→ **Problem statement**
Below are entries; output exactly the lines from the one with "The first design" to the one with "Heavy-chain Lys31→Arg near", both included, and nothing else.

→ **Records excerpted from a collection**
=== Section Start ===

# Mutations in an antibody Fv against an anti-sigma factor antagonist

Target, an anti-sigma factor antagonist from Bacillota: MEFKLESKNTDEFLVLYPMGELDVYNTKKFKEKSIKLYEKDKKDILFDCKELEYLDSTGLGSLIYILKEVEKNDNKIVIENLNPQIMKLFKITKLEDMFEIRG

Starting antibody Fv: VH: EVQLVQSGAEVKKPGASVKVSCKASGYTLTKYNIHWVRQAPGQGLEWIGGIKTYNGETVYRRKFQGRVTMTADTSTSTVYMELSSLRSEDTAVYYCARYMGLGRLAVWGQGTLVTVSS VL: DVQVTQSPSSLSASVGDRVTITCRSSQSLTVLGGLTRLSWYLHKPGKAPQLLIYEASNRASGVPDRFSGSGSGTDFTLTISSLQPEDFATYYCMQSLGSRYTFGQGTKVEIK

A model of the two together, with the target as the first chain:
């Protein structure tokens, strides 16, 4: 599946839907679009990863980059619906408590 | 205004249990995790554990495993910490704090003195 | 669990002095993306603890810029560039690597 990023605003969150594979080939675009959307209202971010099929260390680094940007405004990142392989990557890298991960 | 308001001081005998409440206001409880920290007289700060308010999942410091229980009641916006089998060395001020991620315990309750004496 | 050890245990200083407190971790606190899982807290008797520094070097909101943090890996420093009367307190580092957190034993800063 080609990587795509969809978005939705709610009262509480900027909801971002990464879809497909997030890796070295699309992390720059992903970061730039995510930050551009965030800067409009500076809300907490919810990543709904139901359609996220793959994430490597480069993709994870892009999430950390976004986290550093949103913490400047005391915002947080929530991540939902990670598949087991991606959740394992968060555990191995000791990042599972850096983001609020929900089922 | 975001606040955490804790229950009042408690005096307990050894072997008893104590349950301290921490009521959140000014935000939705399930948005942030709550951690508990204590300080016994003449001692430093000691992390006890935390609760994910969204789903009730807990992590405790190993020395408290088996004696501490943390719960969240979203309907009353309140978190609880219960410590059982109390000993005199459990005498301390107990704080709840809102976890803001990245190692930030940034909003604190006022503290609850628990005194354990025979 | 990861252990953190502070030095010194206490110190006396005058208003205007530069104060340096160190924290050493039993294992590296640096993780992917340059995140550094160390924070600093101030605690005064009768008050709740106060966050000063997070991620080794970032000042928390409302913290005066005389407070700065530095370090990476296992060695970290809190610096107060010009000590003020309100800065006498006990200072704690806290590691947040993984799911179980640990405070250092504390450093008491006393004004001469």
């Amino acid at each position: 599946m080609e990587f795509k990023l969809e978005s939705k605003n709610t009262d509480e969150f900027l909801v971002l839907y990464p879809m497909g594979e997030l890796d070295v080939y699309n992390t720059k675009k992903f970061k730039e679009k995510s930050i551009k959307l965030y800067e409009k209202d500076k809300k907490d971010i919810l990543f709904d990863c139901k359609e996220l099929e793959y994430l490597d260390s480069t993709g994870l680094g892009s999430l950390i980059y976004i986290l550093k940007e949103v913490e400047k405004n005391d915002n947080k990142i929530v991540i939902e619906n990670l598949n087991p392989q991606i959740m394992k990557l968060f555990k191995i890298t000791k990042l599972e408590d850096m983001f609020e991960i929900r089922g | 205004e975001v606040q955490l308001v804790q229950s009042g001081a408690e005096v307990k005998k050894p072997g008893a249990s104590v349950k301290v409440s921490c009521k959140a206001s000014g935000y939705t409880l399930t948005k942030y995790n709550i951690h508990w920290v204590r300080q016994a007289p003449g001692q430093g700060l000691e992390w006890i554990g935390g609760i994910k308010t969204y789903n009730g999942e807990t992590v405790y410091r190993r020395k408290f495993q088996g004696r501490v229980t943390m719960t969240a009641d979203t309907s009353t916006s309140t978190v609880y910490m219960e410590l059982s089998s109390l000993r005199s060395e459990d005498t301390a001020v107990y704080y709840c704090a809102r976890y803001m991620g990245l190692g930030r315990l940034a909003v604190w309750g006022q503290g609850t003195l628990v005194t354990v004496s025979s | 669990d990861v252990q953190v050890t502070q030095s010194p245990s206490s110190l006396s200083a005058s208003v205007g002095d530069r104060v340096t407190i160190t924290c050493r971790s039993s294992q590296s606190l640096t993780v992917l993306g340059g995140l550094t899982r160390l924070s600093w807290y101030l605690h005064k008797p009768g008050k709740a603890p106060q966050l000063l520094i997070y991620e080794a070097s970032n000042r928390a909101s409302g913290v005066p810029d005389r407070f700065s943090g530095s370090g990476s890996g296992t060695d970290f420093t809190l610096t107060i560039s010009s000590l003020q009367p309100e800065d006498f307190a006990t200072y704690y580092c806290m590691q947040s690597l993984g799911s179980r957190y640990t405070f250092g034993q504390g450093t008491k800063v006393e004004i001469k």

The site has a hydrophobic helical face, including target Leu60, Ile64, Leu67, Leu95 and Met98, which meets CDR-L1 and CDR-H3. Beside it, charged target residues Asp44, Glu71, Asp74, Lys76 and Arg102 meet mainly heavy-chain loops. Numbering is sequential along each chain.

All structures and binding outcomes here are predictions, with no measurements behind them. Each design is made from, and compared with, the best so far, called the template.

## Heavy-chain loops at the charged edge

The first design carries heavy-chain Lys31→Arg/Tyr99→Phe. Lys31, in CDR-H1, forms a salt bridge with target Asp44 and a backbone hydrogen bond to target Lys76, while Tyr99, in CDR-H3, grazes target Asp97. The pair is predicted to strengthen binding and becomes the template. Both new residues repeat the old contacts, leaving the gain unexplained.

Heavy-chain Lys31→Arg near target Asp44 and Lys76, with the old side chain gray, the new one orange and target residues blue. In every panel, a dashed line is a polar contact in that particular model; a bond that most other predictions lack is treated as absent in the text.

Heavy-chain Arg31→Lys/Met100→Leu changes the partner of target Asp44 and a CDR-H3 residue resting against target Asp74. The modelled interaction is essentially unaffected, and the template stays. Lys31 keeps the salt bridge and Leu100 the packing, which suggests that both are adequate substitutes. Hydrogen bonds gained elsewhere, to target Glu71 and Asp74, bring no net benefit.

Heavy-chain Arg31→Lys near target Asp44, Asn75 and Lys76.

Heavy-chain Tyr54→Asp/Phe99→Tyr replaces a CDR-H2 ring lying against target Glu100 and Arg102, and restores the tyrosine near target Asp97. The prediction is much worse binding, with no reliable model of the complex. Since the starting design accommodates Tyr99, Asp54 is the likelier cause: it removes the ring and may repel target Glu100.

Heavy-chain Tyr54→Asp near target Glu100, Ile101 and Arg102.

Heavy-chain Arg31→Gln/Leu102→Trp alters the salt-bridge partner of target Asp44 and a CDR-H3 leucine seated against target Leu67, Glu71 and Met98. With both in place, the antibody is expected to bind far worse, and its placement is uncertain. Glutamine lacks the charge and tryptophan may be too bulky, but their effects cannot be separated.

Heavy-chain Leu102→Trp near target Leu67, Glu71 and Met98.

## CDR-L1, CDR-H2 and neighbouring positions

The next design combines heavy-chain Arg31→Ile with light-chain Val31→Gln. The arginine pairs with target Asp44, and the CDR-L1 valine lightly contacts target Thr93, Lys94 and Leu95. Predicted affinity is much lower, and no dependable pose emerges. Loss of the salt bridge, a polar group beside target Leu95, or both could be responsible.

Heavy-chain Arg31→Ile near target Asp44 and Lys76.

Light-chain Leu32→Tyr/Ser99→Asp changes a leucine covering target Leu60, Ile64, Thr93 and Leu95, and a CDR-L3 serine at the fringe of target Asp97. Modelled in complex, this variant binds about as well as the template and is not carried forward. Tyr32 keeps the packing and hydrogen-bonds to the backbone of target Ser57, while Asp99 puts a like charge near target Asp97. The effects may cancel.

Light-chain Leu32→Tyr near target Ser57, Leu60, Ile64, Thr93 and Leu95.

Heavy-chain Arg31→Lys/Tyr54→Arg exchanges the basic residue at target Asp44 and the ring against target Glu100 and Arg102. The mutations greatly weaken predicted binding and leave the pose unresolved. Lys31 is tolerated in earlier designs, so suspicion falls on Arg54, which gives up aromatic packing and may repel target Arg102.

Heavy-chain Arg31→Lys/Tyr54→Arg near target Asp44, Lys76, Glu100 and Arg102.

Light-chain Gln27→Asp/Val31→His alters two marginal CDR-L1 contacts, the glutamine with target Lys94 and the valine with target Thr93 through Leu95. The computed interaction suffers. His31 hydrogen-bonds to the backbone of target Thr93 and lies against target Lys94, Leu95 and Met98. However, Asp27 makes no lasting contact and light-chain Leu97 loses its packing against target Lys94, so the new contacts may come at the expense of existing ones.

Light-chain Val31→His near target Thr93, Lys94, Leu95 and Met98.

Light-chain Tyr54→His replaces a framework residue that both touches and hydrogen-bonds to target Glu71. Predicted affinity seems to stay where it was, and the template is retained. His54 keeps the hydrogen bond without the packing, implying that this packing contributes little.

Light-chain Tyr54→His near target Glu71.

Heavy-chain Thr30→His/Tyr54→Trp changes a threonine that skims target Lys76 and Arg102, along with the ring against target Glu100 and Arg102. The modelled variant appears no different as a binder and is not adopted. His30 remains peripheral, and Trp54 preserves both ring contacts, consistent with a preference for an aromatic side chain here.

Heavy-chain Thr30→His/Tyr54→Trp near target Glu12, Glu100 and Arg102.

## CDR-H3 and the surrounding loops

=== Section End ===

→ **Output for this exercise**
The first design carries heavy-chain Lys31→Arg/Tyr99→Phe. Lys31, in CDR-H1, forms a salt bridge with target Asp44 and a backbone hydrogen bond to target Lys76, while Tyr99, in CDR-H3, grazes target Asp97. The pair is predicted to strengthen binding and becomes the template. Both new residues repeat the old contacts, leaving the gain unexplained.

Heavy-chain Lys31→Arg near target Asp44 and Lys76, with the old side chain gray, the new one orange and target residues blue. In every panel, a dashed line is a polar contact in that particular model; a bond that most other predictions lack is treated as absent in the text.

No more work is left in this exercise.